Courts should continue to reject these claims by businesses.   So far courts that have heard these businesses claims that they are exempt from anti-discrimination laws but we’ve only seen a smattering of these cases.  So courts should continue to elevate anti discrimination over discrimination in the name of religious liberty.

Finally legislatures around the country should stop passing and proposing these awful, awful, awful, bathroom bills which are about fear mongering and they’re about the religious right’s view of what religion should be.  Their way or the highway.

So the pundits and the politicians are going to be talking about gun control, absolutely we’re going to have that conversation.  We’ve heard it a million times before, we’ll hear it again.  But I encourage you all to bring up this connection too.  Let’s protect the civil rights of LGBT people here in America.”
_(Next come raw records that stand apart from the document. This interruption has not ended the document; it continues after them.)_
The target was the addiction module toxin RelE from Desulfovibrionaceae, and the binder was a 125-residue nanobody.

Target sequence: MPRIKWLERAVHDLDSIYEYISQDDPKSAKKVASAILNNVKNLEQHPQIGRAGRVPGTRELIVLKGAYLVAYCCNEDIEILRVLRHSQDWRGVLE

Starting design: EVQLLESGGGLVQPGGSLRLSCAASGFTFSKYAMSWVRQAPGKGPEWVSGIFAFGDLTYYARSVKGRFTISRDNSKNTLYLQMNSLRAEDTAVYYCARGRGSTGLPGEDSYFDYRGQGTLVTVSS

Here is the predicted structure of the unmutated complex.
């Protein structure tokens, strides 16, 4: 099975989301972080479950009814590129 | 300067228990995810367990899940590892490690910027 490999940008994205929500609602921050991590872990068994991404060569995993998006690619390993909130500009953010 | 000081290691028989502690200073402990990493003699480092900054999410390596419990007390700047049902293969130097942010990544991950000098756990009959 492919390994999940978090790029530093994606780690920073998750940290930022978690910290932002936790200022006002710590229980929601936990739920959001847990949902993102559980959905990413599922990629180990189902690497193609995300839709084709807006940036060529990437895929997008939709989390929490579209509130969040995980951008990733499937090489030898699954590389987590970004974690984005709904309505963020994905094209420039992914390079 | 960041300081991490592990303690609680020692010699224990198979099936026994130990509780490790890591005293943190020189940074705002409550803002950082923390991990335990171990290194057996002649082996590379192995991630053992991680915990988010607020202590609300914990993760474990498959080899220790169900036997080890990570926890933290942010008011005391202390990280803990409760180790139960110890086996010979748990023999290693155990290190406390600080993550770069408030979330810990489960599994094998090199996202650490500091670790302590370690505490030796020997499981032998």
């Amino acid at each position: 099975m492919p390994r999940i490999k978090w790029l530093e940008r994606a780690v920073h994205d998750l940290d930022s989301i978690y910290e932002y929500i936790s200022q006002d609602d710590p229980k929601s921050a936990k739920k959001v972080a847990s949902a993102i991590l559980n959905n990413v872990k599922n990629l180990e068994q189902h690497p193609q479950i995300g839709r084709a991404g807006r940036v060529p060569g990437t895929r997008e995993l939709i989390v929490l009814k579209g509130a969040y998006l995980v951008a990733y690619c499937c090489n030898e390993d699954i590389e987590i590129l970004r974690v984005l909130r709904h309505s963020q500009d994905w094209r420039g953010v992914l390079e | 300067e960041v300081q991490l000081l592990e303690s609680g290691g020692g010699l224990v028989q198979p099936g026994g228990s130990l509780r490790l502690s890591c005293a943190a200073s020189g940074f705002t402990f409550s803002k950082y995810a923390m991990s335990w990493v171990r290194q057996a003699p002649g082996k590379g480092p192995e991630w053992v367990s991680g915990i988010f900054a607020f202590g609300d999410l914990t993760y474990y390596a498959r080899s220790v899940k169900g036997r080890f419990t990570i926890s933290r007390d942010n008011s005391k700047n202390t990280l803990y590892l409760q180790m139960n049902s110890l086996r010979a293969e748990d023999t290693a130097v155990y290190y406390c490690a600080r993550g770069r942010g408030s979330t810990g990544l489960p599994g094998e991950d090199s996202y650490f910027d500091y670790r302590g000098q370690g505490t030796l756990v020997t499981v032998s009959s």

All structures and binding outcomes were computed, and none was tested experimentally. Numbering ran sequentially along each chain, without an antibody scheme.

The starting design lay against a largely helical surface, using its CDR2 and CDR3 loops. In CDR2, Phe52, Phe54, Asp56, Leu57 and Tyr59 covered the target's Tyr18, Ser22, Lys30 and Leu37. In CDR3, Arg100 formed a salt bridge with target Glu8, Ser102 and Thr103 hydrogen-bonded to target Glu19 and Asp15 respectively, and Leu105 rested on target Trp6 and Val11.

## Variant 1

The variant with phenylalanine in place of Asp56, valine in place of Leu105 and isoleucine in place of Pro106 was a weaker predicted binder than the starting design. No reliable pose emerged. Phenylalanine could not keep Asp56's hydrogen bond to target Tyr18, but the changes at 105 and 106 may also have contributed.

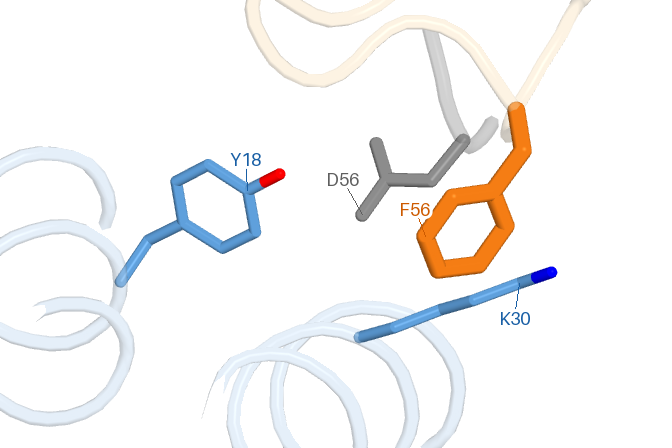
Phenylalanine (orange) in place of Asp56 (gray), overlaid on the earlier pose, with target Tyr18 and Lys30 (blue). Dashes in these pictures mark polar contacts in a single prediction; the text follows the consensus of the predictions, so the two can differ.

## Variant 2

Connell redirected the crowd to another issue that she said might be misguided in media and public accounts, “We cannot allow this to be put off as simply another foreign inspired problem.  This problem exists here in the United States right now.”  Drawing applause from the crowd she went on,

“It’s going to fit the agenda of those who want to simply say that [the shooter] is an Islamist extremist.  They want you to believe that this is all that is going on here.  Why did this guy drive two hours to a gay nightclub to shoot people with an assault rifle?  We know it’s more than simply Islamic extremism.  We’re not  going to let people get away with saying that this is simply a problem with Islam or Muslim people.”

Hadi Abdulmatim represented the Islamic Center of Boulder who reiterated Connell’s statement while describing his reaction to word of the shooting.  As a Muslim he cringed at learning the shooters Arabic name, “I can’t even mourn the death and murder of my own countrymen now I have to go and make a statement that this doesn’t represent us as if somehow as a Muslim I’m tied to a criminal who goes and commits a criminal act.  On behalf of the Islamic Center of Boulder we join our fellow Americans in condemning the act of violence.  We offer our condolences to the families for their great loss from this tragic event.”

BSeedz is planning a vigil Wednesday June 15, 2016 at 6:30 p.m. beginning at 4130 Tejon St. and walking to La Raza Park.

The hotline maintained by BSeedz and SOL is 1-888-839-5204.